Tuesday, March 22, 2005

States Rights Is Not A Philosophy

States rights is not a philosophy, its a tool. When your guy controls the White House, you don't need states rights. That's why there has been massive Federal involvement in areas like education and family arrangements and so-called faith-based initiatives, which have typically been the domain of the states. Whether the power brokers in individual states, mostly conservatives, will complain in a second term, when they see the cumulative effect of having their perogatives (and their control of the purse strings) diminished, remains to be seen.

There are no governmental checks and balances on the Bushies.

The right-wing says that there are checks and balances coming from Ted Kennedy and the left-wing media. There is only one Ted Kennedy, and he gets older and fatter every year. There is no left-wing media that matters. Professional journalists who regularly make six-figures may not be Republicans, but they are not liberals, and they couldn't see the left wing if they were floating in space. There are no checks and balances on these guys.

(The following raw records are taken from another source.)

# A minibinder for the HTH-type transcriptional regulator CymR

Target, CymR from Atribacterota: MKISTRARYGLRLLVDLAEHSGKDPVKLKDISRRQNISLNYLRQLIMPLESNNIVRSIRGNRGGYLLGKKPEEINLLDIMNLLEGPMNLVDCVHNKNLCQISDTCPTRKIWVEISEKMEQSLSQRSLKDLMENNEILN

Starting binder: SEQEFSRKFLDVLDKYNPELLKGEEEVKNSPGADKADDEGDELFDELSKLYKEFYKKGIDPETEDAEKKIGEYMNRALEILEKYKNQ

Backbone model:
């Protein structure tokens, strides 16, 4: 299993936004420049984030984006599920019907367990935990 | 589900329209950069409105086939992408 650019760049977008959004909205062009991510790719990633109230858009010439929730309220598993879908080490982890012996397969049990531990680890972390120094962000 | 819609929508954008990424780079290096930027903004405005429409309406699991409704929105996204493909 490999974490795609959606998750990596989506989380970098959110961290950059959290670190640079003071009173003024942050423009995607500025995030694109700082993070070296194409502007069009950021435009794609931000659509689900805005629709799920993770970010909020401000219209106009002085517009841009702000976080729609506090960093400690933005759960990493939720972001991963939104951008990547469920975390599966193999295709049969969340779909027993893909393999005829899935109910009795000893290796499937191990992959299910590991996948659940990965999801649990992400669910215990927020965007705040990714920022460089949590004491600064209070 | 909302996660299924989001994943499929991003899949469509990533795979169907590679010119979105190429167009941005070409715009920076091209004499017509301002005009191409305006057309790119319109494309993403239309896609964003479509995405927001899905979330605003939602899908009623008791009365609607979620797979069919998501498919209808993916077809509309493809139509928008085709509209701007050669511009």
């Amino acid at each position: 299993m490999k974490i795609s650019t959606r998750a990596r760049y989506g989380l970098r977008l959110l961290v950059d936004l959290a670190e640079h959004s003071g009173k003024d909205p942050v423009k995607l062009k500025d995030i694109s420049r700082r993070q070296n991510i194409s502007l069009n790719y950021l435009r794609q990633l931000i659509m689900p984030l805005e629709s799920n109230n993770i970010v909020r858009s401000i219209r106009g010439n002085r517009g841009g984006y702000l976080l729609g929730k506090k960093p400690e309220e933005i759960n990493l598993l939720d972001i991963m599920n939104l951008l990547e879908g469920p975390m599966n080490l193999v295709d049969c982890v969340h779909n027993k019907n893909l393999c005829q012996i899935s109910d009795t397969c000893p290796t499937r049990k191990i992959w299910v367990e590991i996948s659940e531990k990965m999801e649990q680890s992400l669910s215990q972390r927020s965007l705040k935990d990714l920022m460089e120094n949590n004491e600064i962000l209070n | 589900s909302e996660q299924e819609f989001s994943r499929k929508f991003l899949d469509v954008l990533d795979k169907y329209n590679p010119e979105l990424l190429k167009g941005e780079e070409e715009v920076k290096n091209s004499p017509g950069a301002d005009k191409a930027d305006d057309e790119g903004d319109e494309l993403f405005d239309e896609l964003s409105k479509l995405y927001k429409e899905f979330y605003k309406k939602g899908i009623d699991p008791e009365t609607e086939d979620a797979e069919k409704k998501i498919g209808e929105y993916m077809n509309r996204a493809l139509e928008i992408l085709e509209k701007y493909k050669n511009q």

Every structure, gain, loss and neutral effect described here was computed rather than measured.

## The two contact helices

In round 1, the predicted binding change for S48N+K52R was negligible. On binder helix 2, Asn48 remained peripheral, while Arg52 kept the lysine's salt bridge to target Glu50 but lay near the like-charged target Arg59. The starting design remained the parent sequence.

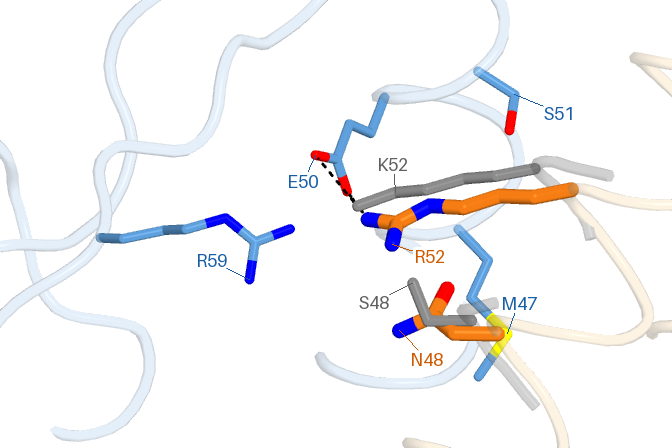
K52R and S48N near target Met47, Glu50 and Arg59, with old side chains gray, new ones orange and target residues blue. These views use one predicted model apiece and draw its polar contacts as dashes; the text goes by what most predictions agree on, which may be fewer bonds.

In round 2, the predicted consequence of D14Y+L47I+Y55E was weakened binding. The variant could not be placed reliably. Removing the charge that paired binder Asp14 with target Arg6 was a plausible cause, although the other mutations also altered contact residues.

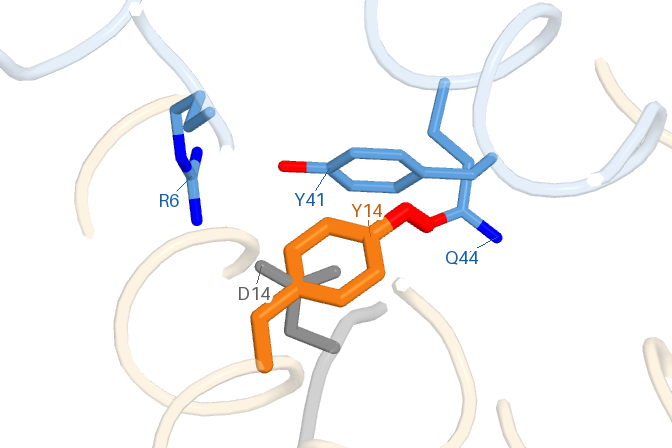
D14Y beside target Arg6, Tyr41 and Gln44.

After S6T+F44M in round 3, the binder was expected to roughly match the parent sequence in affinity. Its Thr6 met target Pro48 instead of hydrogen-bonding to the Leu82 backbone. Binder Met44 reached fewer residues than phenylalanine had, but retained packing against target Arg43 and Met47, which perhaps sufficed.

There are not, and will never be, enough liberals to stop these things, just as there were never enough liberals to force Nixon to resign. There is not, and never was, and never will be, enough liberal media or enough so-called Jews to stop McCarthyism or the Red Scare, or Gingrichism. These are house-cleanings that must be done by self-styled conservatives who believe that justice, freedom, restraints on power, and most importantly, the rule of law, matters most, even when it leads to some limitation on their own power. These guys have woken up before, maybe they can again. 216 years of the Constitution and counting is just a statistic. It means nothing if we don't work at it.

(I have been writing versions of this for years. That was an edited version of the post for October 15, 2004.)

(With the goings-on in D.C. and Florida this week, it is particularly relevant.)